ACTIVITY
Without leaving out a single line, copy the records exactly.
+ + +
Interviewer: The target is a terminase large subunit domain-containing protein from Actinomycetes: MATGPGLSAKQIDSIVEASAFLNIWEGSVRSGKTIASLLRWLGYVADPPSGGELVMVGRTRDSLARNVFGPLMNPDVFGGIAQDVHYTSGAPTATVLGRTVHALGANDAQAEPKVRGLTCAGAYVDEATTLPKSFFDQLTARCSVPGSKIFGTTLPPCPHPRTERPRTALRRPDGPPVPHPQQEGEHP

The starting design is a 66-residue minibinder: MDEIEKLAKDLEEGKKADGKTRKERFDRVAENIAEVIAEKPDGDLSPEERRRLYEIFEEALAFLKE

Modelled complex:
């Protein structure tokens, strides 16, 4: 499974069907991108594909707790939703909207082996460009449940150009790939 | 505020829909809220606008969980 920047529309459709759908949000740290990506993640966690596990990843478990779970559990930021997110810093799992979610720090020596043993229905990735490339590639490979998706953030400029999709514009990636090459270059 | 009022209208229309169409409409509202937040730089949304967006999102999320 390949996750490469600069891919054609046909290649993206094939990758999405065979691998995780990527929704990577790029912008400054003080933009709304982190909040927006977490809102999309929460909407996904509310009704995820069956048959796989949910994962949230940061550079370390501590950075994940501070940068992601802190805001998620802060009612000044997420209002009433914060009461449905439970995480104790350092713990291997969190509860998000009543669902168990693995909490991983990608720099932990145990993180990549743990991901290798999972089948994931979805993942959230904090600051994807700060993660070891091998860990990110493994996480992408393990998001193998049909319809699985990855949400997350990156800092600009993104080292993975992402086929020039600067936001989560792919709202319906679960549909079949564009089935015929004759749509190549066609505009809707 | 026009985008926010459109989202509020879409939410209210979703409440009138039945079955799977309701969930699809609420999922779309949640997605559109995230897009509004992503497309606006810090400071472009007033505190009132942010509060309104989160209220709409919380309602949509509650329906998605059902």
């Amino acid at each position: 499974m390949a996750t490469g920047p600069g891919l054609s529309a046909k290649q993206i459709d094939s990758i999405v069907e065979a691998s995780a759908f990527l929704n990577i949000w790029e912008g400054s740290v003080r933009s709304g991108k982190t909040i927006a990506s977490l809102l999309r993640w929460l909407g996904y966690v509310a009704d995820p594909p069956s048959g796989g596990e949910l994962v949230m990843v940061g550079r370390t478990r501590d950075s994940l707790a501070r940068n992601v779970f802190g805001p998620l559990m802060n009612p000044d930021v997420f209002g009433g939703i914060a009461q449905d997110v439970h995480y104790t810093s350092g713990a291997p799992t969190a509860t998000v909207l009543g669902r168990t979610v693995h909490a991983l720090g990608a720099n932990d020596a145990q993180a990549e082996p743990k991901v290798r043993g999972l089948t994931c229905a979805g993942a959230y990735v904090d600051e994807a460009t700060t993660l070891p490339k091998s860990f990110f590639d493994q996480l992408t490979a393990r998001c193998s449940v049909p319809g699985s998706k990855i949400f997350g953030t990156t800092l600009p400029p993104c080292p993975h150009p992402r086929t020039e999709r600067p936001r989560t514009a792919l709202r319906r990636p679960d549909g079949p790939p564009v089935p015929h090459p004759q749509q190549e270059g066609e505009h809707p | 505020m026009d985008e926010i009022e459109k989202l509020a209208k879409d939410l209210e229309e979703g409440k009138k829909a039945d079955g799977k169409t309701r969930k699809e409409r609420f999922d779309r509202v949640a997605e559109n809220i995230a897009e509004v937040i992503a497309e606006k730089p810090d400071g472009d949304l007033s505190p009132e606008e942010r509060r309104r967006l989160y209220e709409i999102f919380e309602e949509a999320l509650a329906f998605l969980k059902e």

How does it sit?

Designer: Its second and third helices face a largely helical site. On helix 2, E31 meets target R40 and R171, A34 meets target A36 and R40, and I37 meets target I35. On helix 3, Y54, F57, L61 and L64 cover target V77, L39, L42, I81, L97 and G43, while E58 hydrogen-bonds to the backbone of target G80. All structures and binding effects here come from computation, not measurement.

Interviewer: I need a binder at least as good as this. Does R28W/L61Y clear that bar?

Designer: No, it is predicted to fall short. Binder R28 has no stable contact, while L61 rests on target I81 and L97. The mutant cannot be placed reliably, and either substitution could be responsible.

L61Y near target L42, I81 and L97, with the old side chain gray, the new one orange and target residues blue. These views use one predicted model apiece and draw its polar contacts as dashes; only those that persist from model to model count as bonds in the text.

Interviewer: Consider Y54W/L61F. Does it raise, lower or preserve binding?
+ + +
ANSWER BOX
Interviewer: The target is a terminase large subunit domain-containing protein from Actinomycetes: MATGPGLSAKQIDSIVEASAFLNIWEGSVRSGKTIASLLRWLGYVADPPSGGELVMVGRTRDSLARNVFGPLMNPDVFGGIAQDVHYTSGAPTATVLGRTVHALGANDAQAEPKVRGLTCAGAYVDEATTLPKSFFDQLTARCSVPGSKIFGTTLPPCPHPRTERPRTALRRPDGPPVPHPQQEGEHP

The starting design is a 66-residue minibinder: MDEIEKLAKDLEEGKKADGKTRKERFDRVAENIAEVIAEKPDGDLSPEERRRLYEIFEEALAFLKE

Modelled complex:
């Protein structure tokens, strides 16, 4: 499974069907991108594909707790939703909207082996460009449940150009790939 | 505020829909809220606008969980 920047529309459709759908949000740290990506993640966690596990990843478990779970559990930021997110810093799992979610720090020596043993229905990735490339590639490979998706953030400029999709514009990636090459270059 | 009022209208229309169409409409509202937040730089949304967006999102999320 390949996750490469600069891919054609046909290649993206094939990758999405065979691998995780990527929704990577790029912008400054003080933009709304982190909040927006977490809102999309929460909407996904509310009704995820069956048959796989949910994962949230940061550079370390501590950075994940501070940068992601802190805001998620802060009612000044997420209002009433914060009461449905439970995480104790350092713990291997969190509860998000009543669902168990693995909490991983990608720099932990145990993180990549743990991901290798999972089948994931979805993942959230904090600051994807700060993660070891091998860990990110493994996480992408393990998001193998049909319809699985990855949400997350990156800092600009993104080292993975992402086929020039600067936001989560792919709202319906679960549909079949564009089935015929004759749509190549066609505009809707 | 026009985008926010459109989202509020879409939410209210979703409440009138039945079955799977309701969930699809609420999922779309949640997605559109995230897009509004992503497309606006810090400071472009007033505190009132942010509060309104989160209220709409919380309602949509509650329906998605059902």
């Amino acid at each position: 499974m390949a996750t490469g920047p600069g891919l054609s529309a046909k290649q993206i459709d094939s990758i999405v069907e065979a691998s995780a759908f990527l929704n990577i949000w790029e912008g400054s740290v003080r933009s709304g991108k982190t909040i927006a990506s977490l809102l999309r993640w929460l909407g996904y966690v509310a009704d995820p594909p069956s048959g796989g596990e949910l994962v949230m990843v940061g550079r370390t478990r501590d950075s994940l707790a501070r940068n992601v779970f802190g805001p998620l559990m802060n009612p000044d930021v997420f209002g009433g939703i914060a009461q449905d997110v439970h995480y104790t810093s350092g713990a291997p799992t969190a509860t998000v909207l009543g669902r168990t979610v693995h909490a991983l720090g990608a720099n932990d020596a145990q993180a990549e082996p743990k991901v290798r043993g999972l089948t994931c229905a979805g993942a959230y990735v904090d600051e994807a460009t700060t993660l070891p490339k091998s860990f990110f590639d493994q996480l992408t490979a393990r998001c193998s449940v049909p319809g699985s998706k990855i949400f997350g953030t990156t800092l600009p400029p993104c080292p993975h150009p992402r086929t020039e999709r600067p936001r989560t514009a792919l709202r319906r990636p679960d549909g079949p790939p564009v089935p015929h090459p004759q749509q190549e270059g066609e505009h809707p | 505020m026009d985008e926010i009022e459109k989202l509020a209208k879409d939410l209210e229309e979703g409440k009138k829909a039945d079955g799977k169409t309701r969930k699809e409409r609420f999922d779309r509202v949640a997605e559109n809220i995230a897009e509004v937040i992503a497309e606006k730089p810090d400071g472009d949304l007033s505190p009132e606008e942010r509060r309104r967006l989160y209220e709409i999102f919380e309602e949509a999320l509650a329906f998605l969980k059902e």

How does it sit?

Designer: Its second and third helices face a largely helical site. On helix 2, E31 meets target R40 and R171, A34 meets target A36 and R40, and I37 meets target I35. On helix 3, Y54, F57, L61 and L64 cover target V77, L39, L42, I81, L97 and G43, while E58 hydrogen-bonds to the backbone of target G80. All structures and binding effects here come from computation, not measurement.

Interviewer: I need a binder at least as good as this. Does R28W/L61Y clear that bar?

Designer: No, it is predicted to fall short. Binder R28 has no stable contact, while L61 rests on target I81 and L97. The mutant cannot be placed reliably, and either substitution could be responsible.

L61Y near target L42, I81 and L97, with the old side chain gray, the new one orange and target residues blue. These views use one predicted model apiece and draw its polar contacts as dashes; only those that persist from model to model count as bonds in the text.

Interviewer: Consider Y54W/L61F. Does it raise, lower or preserve binding?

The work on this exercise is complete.